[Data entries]
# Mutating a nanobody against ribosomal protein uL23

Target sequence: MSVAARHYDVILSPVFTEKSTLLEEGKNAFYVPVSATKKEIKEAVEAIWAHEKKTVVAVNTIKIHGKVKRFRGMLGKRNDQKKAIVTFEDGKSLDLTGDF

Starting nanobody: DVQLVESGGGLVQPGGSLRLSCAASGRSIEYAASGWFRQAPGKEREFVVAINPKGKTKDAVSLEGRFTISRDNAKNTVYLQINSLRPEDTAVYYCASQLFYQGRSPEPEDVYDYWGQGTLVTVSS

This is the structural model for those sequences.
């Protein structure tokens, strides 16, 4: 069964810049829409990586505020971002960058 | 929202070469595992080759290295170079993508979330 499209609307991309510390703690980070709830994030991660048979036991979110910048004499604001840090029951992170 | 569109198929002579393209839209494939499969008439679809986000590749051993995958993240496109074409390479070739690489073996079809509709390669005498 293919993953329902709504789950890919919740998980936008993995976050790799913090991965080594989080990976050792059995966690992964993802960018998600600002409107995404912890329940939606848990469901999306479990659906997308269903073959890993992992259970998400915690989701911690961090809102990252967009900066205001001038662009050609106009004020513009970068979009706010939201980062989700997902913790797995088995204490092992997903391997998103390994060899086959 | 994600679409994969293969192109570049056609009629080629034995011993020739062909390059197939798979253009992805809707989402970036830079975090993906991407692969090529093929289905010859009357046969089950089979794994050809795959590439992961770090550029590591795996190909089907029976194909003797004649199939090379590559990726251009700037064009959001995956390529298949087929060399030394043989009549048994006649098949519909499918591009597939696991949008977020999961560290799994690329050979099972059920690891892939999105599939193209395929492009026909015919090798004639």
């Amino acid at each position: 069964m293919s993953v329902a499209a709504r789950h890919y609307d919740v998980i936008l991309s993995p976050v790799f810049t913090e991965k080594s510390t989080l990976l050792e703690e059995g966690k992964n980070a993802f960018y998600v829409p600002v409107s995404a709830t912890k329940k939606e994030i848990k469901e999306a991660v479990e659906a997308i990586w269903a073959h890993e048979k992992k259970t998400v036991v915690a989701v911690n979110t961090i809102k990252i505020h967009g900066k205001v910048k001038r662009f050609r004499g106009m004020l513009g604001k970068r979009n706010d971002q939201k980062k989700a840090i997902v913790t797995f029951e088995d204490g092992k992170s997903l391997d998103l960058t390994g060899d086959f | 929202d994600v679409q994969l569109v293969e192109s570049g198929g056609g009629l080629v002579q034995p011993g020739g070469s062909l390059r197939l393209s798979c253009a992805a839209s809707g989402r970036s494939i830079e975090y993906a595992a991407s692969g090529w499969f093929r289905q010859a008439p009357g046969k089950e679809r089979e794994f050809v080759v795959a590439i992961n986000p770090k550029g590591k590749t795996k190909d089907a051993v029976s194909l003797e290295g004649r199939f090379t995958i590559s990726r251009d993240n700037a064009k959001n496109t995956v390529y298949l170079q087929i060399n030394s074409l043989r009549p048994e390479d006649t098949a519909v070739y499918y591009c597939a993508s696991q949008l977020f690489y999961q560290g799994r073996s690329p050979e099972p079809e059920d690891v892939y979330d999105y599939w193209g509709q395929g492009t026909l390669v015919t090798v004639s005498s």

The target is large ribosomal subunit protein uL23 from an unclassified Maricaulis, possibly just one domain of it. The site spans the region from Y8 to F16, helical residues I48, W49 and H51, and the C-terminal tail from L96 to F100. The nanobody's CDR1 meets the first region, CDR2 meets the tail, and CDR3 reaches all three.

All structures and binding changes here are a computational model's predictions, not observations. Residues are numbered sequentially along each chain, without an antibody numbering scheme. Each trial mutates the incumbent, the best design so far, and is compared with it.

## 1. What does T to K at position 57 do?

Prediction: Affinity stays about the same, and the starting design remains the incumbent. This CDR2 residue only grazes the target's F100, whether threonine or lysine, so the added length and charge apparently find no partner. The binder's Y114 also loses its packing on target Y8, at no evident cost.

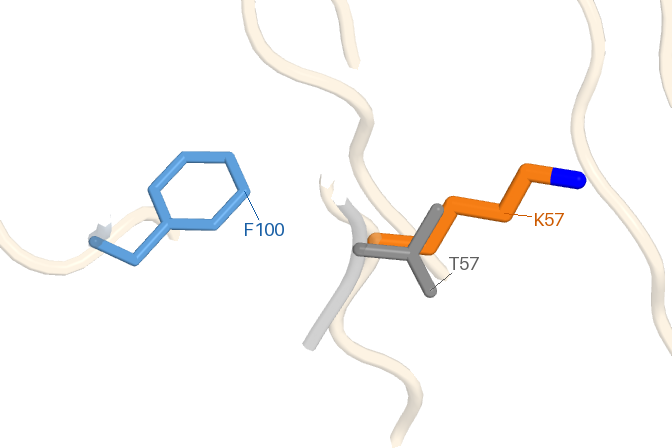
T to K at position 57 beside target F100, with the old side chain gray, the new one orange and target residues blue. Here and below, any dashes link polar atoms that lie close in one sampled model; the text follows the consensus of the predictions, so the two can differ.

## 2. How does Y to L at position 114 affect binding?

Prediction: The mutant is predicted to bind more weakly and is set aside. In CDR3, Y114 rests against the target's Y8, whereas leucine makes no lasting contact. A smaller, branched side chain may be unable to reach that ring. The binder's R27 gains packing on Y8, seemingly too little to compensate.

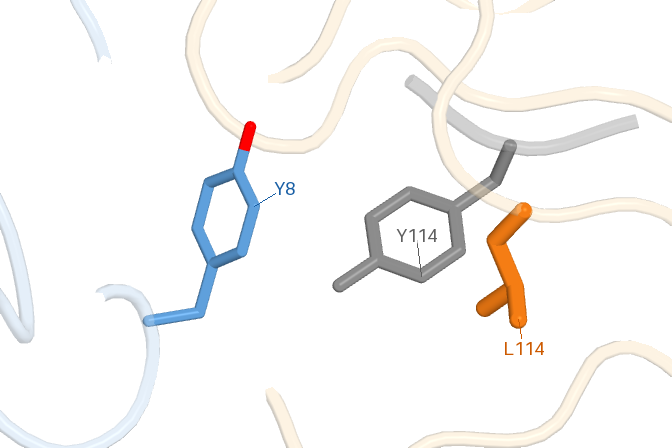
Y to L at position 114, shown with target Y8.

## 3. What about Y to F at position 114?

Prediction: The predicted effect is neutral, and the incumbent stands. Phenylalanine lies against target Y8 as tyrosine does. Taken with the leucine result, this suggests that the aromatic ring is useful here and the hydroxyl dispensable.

[What is needed]: Lines that contain "with" are the result; find them in the entries above and copy each one.

[Answer area]:
All structures and binding changes here are a computational model's predictions, not observations. Residues are numbered sequentially along each chain, without an antibody numbering scheme. Each trial mutates the incumbent, the best design so far, and is compared with it.
T to K at position 57 beside target F100, with the old side chain gray, the new one orange and target residues blue. Here and below, any dashes link polar atoms that lie close in one sampled model; the text follows the consensus of the predictions, so the two can differ.
Y to L at position 114, shown with target Y8.
Prediction: The predicted effect is neutral, and the incumbent stands. Phenylalanine lies against target Y8 as tyrosine does. Taken with the leucine result, this suggests that the aromatic ring is useful here and the hydroxyl dispensable.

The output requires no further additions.